- WORK TASK: Write out exactly, and only, the lines below from the line with "## 9. VH A28T + VL W99Y" through the line with "## 10. VH V56S + VH F100I"; pictures do not belong in the copy.

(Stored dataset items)
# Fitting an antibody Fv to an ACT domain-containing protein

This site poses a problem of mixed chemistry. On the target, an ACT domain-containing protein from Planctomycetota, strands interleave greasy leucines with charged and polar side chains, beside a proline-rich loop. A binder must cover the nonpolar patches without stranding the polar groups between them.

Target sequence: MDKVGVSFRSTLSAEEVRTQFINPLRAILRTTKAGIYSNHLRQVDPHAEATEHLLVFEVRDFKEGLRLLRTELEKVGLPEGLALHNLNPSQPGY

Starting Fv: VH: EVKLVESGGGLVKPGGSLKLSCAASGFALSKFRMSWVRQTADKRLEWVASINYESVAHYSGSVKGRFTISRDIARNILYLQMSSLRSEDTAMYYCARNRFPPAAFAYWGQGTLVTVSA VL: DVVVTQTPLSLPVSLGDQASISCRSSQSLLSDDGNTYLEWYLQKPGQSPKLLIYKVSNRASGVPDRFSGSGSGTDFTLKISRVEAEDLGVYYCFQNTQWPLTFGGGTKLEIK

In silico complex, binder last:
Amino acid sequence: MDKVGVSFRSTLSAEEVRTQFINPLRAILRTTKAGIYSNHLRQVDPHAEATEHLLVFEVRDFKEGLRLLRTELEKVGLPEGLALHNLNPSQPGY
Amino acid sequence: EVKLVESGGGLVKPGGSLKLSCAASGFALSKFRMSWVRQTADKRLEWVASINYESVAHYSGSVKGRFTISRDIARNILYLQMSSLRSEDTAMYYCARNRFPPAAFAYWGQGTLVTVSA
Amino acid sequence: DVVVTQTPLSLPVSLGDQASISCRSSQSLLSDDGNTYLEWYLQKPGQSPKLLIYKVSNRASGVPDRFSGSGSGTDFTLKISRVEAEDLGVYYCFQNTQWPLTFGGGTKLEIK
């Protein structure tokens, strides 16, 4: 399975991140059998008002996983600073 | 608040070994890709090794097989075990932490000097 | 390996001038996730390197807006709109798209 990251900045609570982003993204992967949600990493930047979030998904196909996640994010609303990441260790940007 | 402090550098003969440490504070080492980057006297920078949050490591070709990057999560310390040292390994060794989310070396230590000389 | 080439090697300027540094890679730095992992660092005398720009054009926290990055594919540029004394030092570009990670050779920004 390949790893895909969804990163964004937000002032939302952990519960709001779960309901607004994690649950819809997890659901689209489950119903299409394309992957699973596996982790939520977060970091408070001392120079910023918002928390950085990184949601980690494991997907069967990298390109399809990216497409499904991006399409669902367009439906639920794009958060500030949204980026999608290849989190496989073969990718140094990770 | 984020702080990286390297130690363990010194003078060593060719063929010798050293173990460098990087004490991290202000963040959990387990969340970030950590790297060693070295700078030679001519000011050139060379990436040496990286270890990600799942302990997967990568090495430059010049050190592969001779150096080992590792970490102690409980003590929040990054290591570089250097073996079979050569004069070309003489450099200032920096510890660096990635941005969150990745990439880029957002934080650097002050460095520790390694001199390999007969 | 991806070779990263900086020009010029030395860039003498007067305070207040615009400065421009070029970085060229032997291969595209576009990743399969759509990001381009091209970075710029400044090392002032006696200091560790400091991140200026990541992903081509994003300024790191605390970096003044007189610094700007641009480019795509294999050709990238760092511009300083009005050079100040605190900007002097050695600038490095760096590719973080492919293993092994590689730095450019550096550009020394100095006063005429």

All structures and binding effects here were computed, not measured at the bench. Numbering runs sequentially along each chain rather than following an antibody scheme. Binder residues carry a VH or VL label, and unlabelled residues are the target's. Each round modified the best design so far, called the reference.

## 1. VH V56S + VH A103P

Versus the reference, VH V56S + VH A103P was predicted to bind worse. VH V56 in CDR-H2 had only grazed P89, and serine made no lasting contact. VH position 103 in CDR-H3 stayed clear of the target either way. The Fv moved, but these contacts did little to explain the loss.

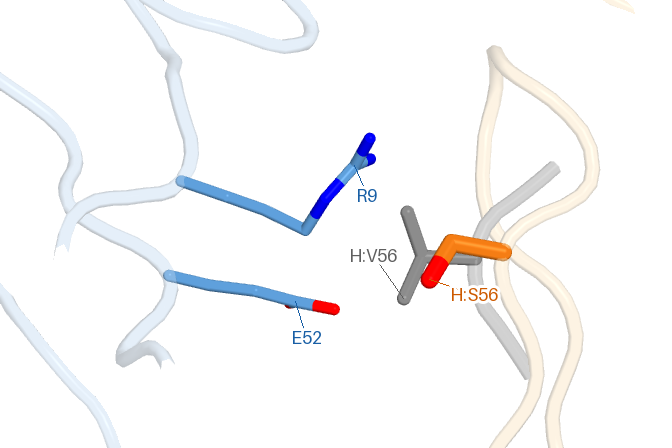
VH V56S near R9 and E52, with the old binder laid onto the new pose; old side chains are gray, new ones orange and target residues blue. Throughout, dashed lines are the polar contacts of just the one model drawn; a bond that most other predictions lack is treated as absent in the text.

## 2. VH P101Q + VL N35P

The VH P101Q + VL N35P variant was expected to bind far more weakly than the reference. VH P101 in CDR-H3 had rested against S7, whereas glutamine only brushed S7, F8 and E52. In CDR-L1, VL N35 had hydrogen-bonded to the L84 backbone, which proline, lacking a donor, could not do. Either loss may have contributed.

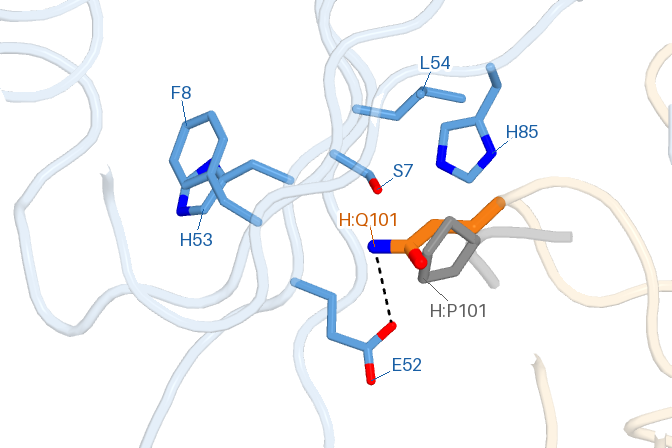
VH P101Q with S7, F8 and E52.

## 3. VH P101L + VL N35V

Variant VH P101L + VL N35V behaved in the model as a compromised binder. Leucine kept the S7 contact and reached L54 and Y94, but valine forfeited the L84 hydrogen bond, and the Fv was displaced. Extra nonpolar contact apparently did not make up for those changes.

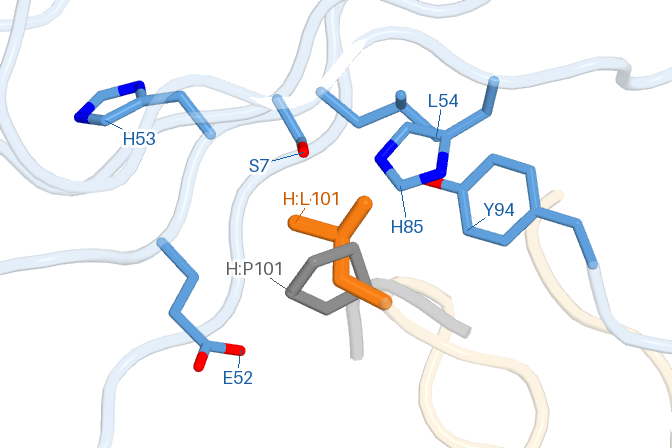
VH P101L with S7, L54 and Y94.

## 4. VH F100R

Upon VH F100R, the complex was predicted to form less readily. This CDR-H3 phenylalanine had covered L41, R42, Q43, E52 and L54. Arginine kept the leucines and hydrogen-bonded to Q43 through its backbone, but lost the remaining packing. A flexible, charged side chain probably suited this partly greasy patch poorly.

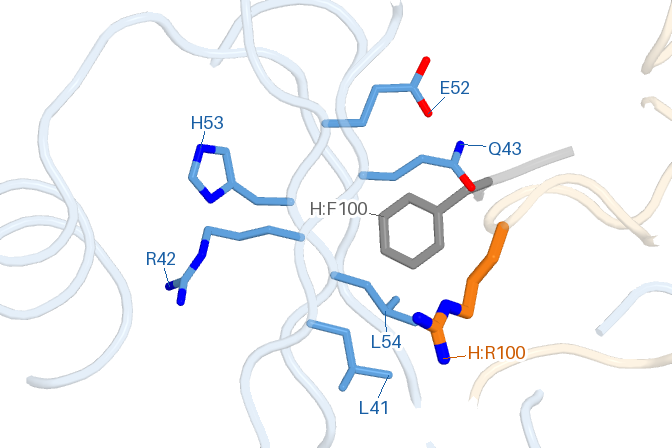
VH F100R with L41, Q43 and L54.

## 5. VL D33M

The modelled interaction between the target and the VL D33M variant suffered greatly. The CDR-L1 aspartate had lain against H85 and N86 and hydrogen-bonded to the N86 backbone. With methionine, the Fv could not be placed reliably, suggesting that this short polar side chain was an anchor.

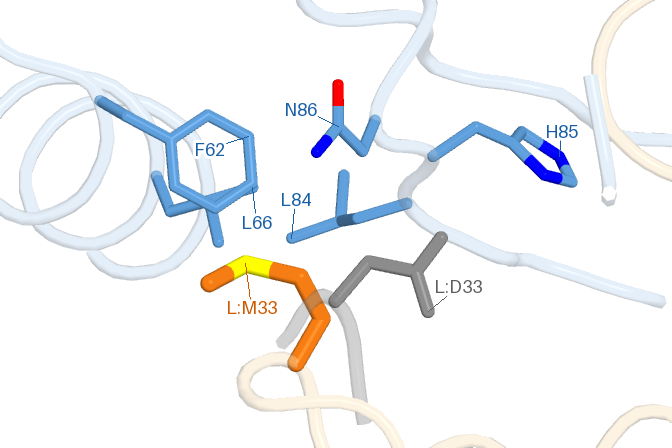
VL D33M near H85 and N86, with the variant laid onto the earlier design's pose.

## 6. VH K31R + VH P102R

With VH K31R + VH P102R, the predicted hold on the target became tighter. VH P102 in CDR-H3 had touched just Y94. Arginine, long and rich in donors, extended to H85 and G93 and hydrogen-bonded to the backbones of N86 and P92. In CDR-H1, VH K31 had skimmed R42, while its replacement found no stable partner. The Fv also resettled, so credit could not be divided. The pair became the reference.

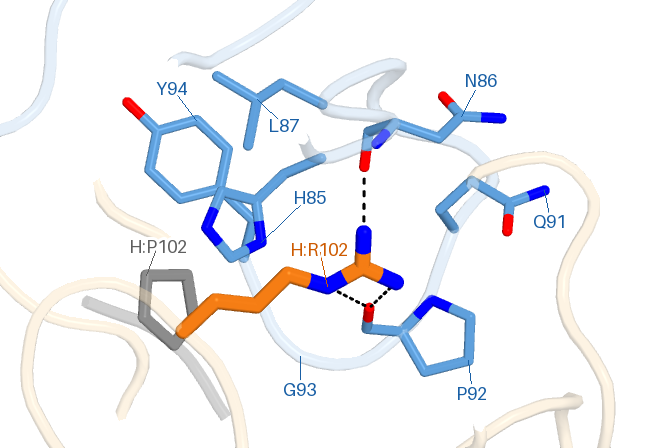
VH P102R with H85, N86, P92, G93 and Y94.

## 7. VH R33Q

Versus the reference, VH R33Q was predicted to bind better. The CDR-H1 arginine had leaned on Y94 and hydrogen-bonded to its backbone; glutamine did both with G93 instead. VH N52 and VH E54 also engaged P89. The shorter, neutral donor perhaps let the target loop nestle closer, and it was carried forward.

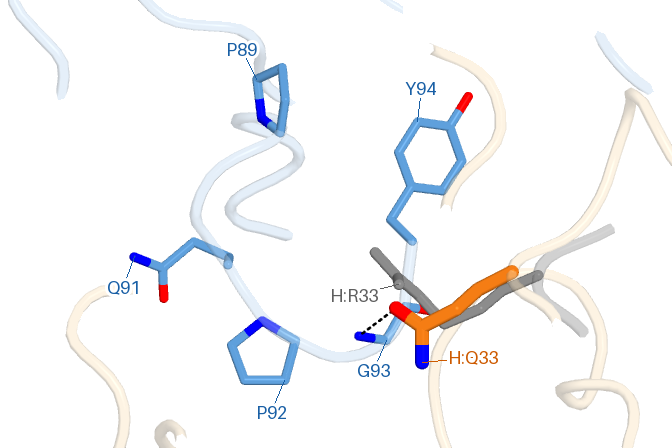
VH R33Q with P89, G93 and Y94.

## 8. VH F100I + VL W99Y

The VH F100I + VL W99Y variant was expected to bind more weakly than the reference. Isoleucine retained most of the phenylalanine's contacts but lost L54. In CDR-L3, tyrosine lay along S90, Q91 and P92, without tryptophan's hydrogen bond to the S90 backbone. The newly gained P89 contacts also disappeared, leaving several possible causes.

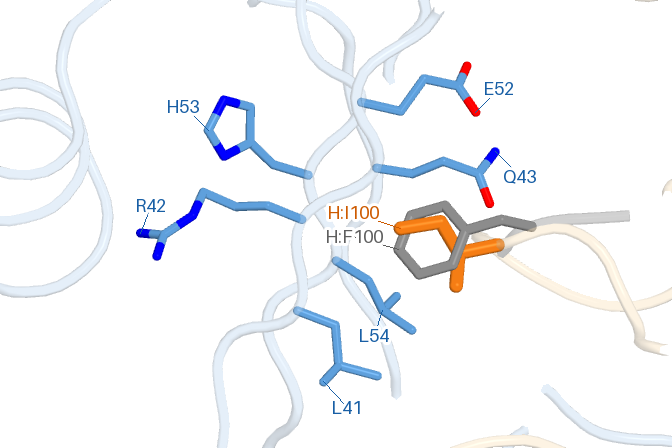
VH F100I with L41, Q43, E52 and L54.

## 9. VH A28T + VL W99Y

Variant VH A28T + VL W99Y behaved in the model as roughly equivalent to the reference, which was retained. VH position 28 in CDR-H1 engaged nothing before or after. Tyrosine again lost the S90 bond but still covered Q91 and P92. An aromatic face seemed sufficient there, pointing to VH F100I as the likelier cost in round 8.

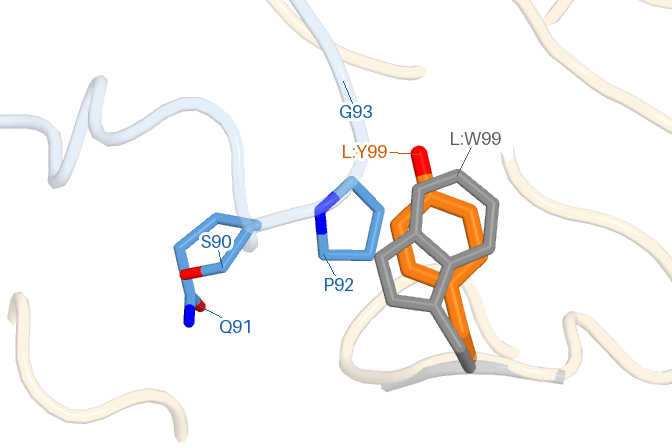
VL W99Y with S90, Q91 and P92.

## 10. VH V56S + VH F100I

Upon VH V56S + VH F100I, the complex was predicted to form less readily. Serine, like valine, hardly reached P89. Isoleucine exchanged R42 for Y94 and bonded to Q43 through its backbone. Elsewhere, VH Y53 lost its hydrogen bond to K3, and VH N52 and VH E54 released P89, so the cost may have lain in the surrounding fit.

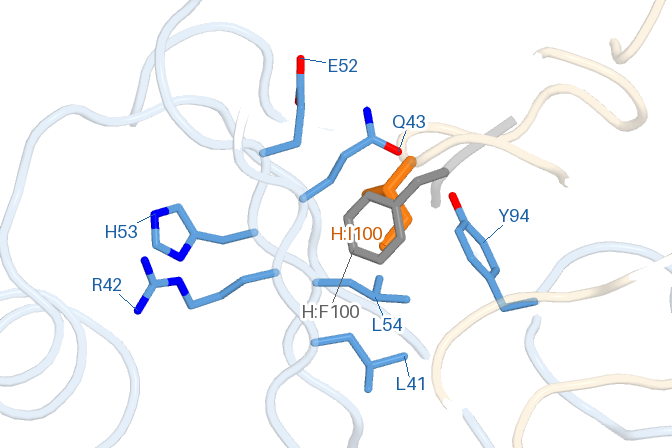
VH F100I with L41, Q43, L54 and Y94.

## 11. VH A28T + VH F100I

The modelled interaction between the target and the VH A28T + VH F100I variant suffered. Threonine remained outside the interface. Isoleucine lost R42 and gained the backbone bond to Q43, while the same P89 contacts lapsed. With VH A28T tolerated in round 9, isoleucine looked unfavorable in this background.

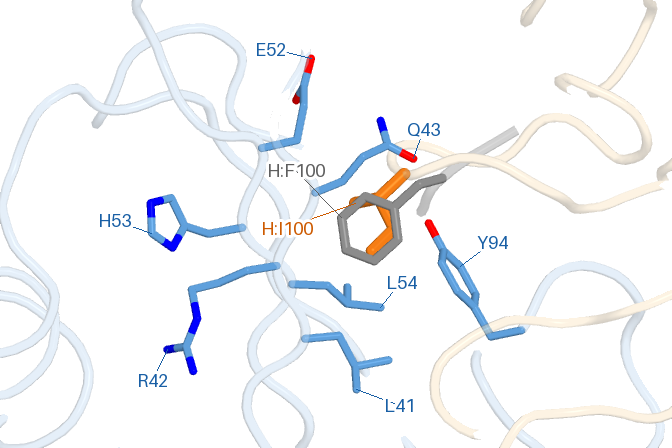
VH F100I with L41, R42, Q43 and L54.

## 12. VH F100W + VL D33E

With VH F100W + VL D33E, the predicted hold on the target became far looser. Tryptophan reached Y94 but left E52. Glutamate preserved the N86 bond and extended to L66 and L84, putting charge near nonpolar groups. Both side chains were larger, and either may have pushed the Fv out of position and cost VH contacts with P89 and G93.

- TASK ANSWER:
## 9. VH A28T + VL W99Y

Variant VH A28T + VL W99Y behaved in the model as roughly equivalent to the reference, which was retained. VH position 28 in CDR-H1 engaged nothing before or after. Tyrosine again lost the S90 bond but still covered Q91 and P92. An aromatic face seemed sufficient there, pointing to VH F100I as the likelier cost in round 8.

VL W99Y with S90, Q91 and P92.

## 10. VH V56S + VH F100I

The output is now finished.